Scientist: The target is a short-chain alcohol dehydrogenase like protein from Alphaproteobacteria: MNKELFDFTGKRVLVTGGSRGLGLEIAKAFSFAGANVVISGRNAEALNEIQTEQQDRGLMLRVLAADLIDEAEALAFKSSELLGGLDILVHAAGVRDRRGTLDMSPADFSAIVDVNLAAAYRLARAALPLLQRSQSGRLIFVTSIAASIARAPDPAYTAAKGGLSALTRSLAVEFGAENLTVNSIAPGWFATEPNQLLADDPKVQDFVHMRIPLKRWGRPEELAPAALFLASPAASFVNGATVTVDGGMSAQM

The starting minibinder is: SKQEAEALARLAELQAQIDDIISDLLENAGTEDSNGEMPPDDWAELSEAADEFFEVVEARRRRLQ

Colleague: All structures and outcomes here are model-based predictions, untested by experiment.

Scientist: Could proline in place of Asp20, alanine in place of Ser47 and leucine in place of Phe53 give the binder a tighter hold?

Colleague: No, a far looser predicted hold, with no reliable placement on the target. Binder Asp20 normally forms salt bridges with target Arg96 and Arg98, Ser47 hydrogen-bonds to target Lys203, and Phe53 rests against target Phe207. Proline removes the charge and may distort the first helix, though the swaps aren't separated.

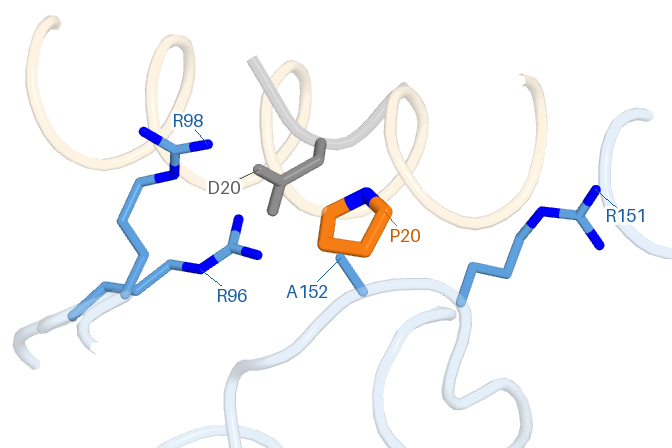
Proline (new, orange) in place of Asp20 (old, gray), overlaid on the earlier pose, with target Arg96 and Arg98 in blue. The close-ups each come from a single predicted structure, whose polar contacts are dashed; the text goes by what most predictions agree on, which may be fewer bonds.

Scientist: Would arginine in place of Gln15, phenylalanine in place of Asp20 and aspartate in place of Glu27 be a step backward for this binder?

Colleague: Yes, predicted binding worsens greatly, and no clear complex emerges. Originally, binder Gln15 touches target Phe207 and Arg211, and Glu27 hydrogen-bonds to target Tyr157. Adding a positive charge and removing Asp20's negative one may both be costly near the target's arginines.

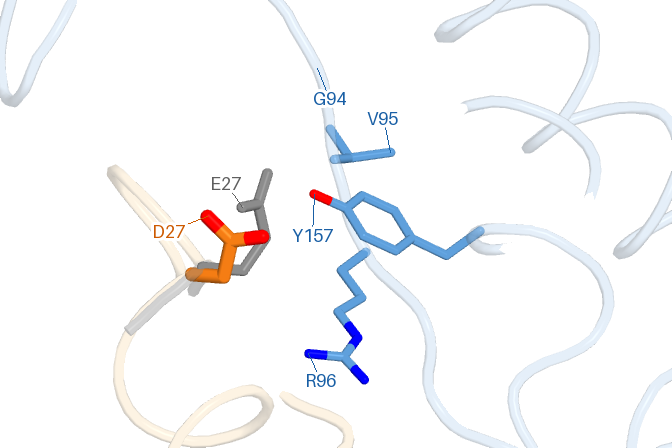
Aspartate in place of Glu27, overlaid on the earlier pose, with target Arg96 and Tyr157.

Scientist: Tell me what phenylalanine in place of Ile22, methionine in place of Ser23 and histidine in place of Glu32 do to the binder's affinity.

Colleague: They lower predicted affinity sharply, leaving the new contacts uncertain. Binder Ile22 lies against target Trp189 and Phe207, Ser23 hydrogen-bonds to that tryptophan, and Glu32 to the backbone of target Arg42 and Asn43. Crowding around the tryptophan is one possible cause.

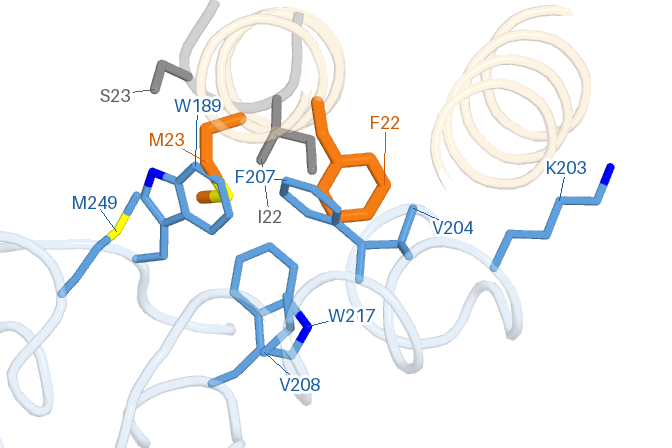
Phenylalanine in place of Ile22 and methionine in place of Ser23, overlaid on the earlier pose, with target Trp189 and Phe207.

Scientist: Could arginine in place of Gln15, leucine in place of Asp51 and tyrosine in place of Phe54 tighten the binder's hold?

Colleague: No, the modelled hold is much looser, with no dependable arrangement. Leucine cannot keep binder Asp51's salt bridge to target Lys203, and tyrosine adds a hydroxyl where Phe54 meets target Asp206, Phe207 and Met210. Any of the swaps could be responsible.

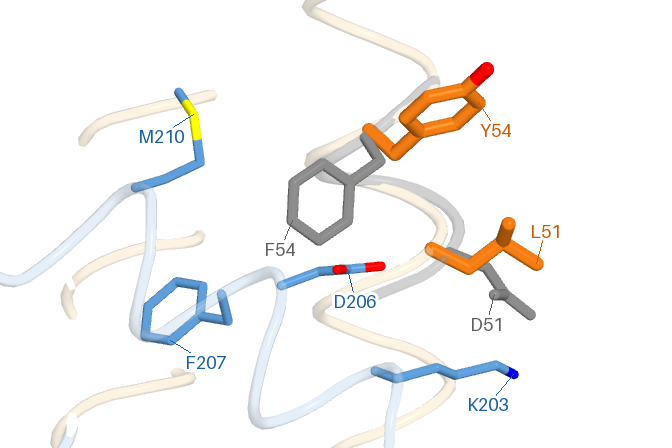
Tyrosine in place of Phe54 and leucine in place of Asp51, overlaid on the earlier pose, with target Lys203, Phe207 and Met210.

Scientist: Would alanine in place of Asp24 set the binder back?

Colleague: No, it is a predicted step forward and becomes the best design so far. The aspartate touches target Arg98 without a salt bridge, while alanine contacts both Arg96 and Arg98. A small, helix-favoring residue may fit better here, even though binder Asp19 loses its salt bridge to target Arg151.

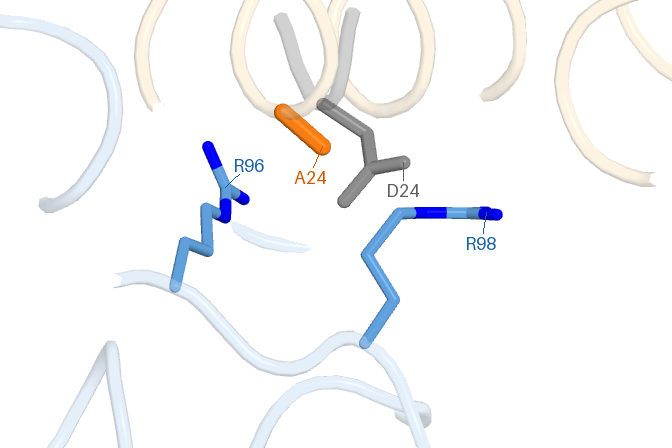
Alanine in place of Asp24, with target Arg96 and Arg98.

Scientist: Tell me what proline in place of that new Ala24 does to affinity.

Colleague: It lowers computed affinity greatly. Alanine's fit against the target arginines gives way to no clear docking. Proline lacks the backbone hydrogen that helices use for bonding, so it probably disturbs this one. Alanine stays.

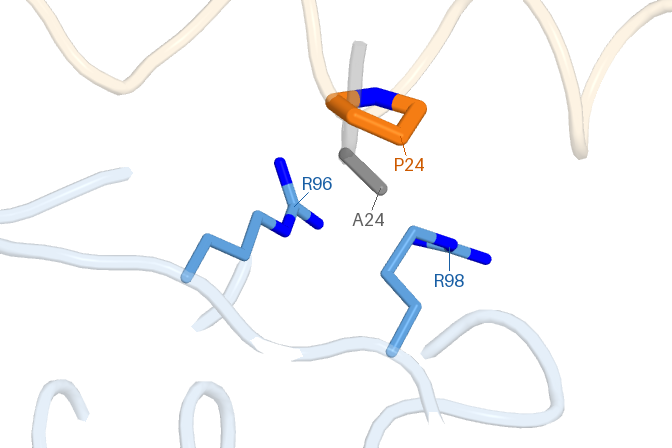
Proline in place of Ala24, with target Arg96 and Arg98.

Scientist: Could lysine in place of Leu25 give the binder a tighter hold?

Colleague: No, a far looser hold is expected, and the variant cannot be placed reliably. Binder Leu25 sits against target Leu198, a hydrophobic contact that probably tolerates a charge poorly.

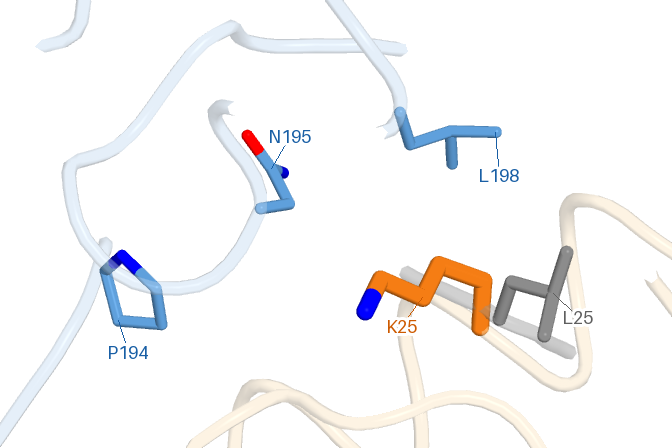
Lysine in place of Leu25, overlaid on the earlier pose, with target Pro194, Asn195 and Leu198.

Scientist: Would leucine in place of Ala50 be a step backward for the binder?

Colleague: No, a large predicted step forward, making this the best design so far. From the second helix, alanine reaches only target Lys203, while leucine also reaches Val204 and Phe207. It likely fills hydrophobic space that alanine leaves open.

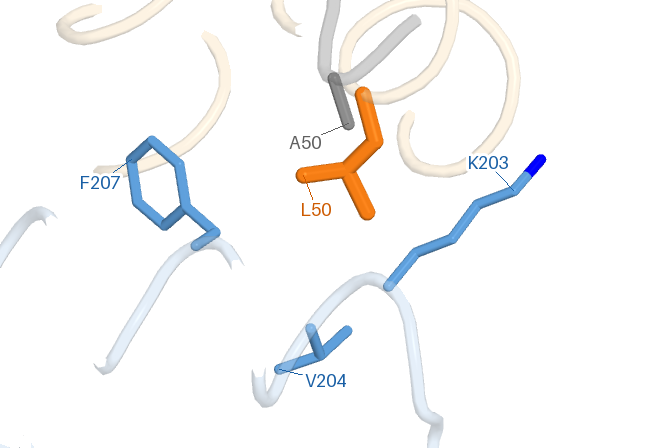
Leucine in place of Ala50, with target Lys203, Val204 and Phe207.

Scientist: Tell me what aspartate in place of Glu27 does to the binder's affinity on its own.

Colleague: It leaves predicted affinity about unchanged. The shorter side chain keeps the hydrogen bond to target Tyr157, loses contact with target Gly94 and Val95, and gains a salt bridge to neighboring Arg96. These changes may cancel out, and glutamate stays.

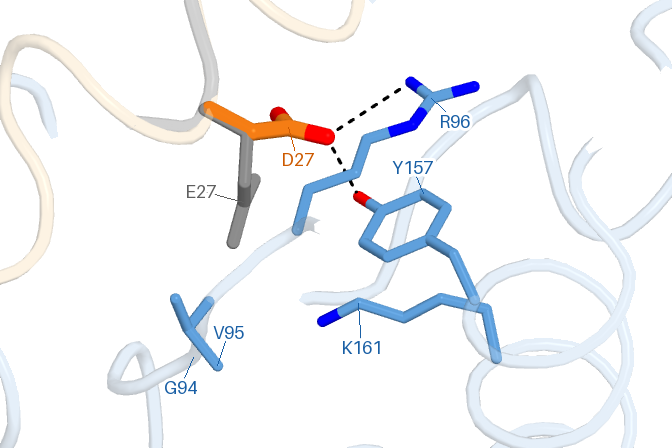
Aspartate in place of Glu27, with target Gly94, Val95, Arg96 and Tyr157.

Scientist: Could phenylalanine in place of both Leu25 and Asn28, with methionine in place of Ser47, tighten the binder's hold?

* * *

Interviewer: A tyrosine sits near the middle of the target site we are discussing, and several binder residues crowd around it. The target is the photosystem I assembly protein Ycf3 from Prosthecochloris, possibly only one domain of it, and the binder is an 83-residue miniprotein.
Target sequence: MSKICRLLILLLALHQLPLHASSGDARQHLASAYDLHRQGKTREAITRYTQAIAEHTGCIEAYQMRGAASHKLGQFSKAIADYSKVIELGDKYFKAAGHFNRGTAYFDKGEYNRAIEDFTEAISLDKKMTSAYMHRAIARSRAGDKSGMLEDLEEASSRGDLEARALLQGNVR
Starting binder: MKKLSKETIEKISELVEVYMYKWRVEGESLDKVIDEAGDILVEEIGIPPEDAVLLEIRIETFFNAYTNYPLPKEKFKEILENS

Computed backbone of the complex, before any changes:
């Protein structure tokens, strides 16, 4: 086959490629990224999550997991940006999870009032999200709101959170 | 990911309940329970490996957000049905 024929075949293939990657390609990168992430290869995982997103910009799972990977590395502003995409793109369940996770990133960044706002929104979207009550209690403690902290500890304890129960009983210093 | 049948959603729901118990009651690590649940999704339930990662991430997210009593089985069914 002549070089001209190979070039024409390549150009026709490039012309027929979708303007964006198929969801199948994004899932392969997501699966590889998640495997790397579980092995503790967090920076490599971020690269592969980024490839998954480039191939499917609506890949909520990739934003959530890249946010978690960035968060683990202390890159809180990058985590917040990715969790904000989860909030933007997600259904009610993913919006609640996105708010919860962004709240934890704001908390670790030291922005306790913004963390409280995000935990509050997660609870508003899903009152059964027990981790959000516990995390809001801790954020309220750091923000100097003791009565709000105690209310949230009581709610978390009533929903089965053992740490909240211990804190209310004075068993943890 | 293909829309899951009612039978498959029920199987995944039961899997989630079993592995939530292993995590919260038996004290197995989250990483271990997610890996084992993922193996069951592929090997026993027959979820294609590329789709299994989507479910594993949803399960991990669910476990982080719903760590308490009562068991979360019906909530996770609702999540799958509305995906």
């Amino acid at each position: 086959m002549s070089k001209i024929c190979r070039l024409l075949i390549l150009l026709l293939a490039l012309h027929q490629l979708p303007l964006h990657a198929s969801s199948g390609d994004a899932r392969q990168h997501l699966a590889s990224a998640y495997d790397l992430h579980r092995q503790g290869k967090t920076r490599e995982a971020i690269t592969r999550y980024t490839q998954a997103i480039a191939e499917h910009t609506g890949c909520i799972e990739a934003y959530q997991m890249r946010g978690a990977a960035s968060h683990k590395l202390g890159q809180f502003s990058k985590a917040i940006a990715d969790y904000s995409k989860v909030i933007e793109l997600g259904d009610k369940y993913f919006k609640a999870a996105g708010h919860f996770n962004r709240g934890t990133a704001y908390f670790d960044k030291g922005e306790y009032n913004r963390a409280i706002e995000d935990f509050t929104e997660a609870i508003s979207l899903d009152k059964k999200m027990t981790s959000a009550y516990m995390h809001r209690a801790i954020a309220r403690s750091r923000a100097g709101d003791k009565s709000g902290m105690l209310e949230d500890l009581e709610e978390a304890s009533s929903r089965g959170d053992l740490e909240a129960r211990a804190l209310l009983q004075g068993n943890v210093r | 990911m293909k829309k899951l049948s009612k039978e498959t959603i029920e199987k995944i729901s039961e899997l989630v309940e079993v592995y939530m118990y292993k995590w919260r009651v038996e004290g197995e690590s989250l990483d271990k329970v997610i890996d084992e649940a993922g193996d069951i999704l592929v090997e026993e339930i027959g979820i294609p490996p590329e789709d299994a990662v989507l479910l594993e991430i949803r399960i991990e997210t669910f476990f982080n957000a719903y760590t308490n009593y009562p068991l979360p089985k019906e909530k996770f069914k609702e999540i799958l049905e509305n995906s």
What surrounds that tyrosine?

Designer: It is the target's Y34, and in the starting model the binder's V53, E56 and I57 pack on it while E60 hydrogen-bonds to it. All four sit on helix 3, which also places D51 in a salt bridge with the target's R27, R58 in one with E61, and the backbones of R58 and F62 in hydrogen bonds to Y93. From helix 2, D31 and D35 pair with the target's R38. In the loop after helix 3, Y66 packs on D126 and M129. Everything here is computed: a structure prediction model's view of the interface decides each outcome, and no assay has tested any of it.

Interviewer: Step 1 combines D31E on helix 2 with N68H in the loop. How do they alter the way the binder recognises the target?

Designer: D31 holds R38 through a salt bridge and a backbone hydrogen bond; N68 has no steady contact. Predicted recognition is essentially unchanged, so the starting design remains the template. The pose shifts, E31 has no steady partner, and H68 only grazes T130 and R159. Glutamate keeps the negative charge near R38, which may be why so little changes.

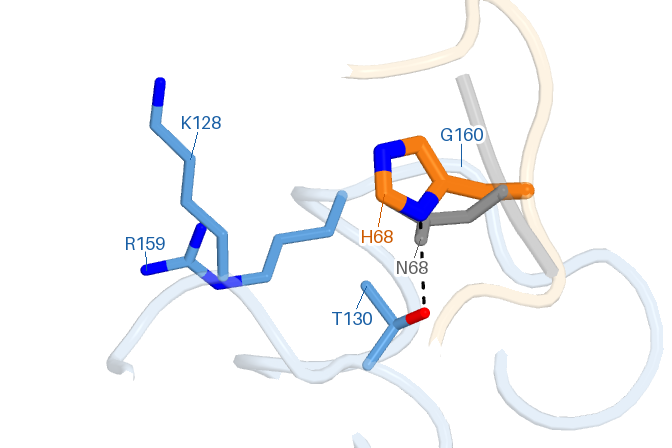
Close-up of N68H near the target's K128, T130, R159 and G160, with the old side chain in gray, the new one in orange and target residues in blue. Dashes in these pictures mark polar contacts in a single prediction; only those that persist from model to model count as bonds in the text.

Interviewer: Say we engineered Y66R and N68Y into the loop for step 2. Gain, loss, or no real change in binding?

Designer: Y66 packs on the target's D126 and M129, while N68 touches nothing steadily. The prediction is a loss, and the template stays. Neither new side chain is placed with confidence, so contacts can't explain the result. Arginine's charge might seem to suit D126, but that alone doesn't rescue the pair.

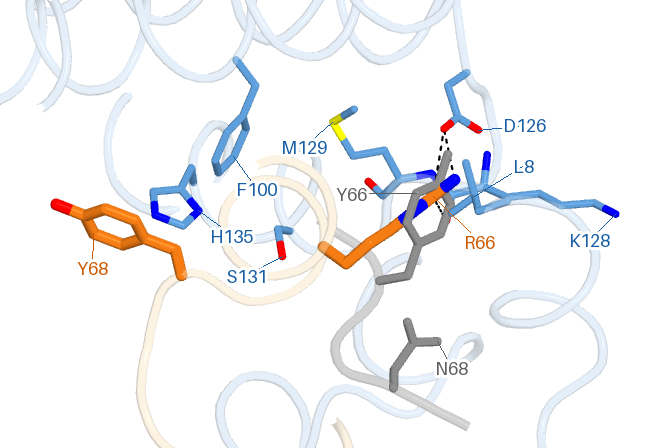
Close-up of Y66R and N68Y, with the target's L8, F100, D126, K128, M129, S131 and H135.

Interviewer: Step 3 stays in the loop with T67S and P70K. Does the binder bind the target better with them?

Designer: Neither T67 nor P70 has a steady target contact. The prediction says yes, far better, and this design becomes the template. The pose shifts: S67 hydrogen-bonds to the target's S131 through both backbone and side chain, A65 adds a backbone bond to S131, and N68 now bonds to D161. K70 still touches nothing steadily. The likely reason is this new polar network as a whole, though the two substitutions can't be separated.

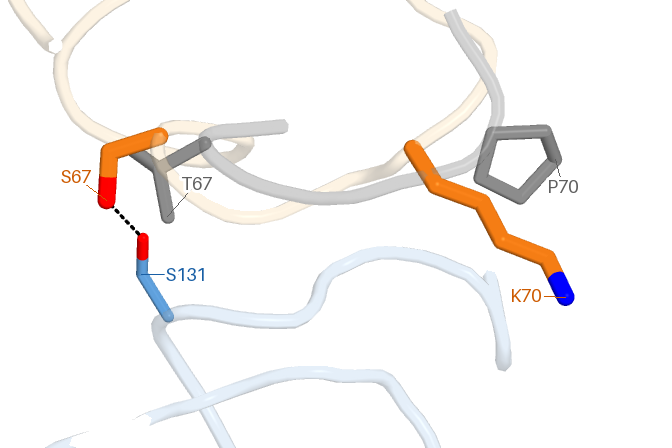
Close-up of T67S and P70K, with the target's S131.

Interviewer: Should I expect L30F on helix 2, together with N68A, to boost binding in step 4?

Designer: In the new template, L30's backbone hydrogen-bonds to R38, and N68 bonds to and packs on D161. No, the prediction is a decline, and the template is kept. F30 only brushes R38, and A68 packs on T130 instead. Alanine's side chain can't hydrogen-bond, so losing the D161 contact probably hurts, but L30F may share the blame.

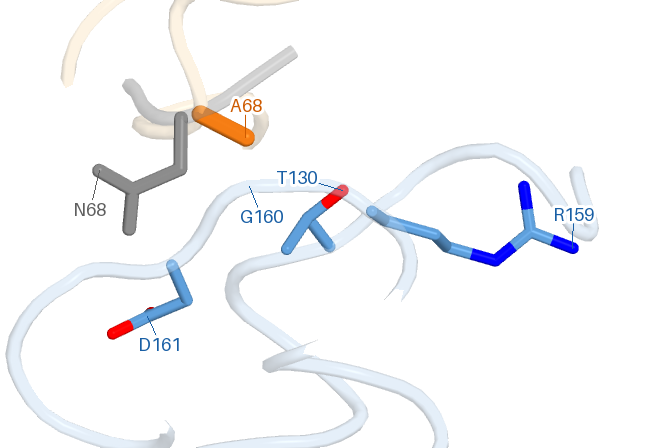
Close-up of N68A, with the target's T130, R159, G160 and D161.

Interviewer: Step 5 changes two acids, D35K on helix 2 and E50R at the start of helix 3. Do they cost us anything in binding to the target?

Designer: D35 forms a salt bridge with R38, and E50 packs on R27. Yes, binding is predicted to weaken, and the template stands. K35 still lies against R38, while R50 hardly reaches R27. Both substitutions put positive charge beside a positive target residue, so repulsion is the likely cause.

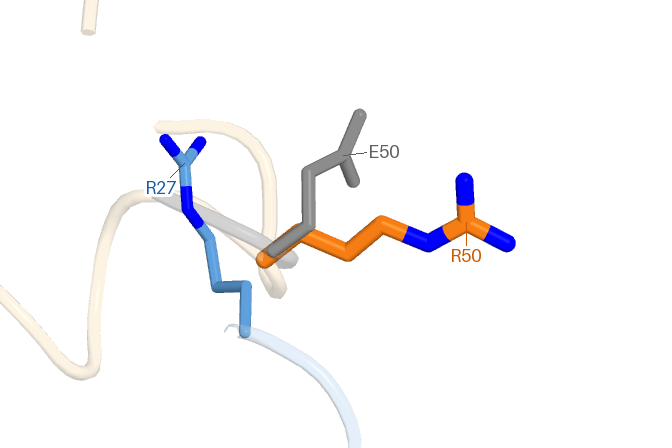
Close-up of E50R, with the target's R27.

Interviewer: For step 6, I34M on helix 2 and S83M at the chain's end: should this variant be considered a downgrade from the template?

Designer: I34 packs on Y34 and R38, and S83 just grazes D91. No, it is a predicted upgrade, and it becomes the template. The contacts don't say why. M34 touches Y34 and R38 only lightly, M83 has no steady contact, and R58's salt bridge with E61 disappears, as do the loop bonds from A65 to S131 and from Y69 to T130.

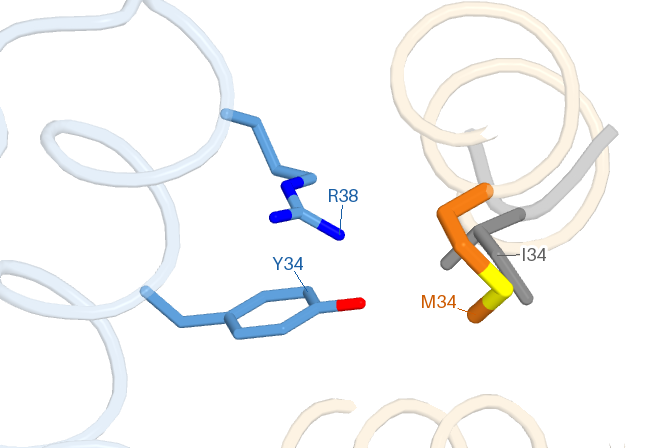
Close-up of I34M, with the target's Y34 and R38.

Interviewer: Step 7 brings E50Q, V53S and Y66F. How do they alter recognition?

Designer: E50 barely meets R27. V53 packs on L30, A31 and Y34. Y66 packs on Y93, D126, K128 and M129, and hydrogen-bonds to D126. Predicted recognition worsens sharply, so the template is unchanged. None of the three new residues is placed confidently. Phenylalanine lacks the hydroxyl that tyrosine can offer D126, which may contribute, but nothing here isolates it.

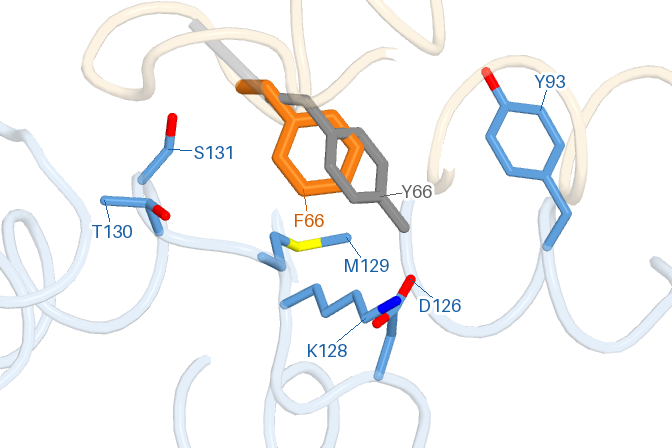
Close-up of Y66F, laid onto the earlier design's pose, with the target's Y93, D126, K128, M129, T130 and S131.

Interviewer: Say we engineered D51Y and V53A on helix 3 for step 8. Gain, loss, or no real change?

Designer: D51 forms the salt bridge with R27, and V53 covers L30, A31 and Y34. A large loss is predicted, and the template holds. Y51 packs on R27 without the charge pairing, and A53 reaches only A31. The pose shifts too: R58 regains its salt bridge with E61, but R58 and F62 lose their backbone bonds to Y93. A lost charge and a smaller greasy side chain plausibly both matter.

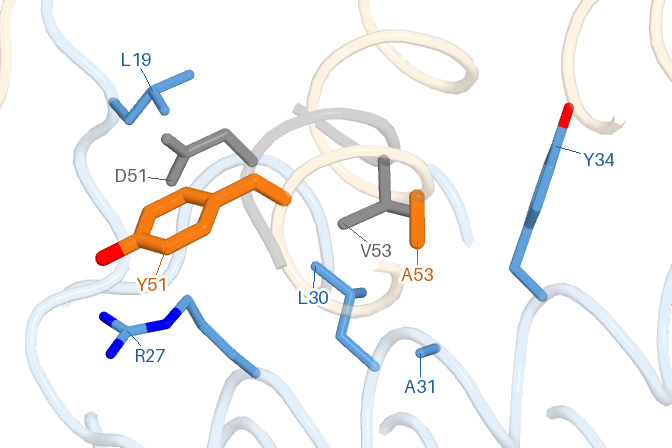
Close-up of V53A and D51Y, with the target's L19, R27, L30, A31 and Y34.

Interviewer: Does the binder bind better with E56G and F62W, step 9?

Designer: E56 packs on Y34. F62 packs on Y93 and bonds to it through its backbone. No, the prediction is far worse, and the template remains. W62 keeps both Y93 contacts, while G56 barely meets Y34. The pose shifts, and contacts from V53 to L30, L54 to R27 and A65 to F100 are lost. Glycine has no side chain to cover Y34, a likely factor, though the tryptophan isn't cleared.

Description of the task:
Write back the stretch of lines above that begins with the line holding "Colleague: No, the" and ends with the line holding "Alanine in place of Asp24, with", both included, exactly as written. Pictures stay out.

Response below:
Colleague: No, the modelled hold is much looser, with no dependable arrangement. Leucine cannot keep binder Asp51's salt bridge to target Lys203, and tyrosine adds a hydroxyl where Phe54 meets target Asp206, Phe207 and Met210. Any of the swaps could be responsible.

Tyrosine in place of Phe54 and leucine in place of Asp51, overlaid on the earlier pose, with target Lys203, Phe207 and Met210.

Scientist: Would alanine in place of Asp24 set the binder back?

Colleague: No, it is a predicted step forward and becomes the best design so far. The aspartate touches target Arg98 without a salt bridge, while alanine contacts both Arg96 and Arg98. A small, helix-favoring residue may fit better here, even though binder Asp19 loses its salt bridge to target Arg151.

Alanine in place of Asp24, with target Arg96 and Arg98.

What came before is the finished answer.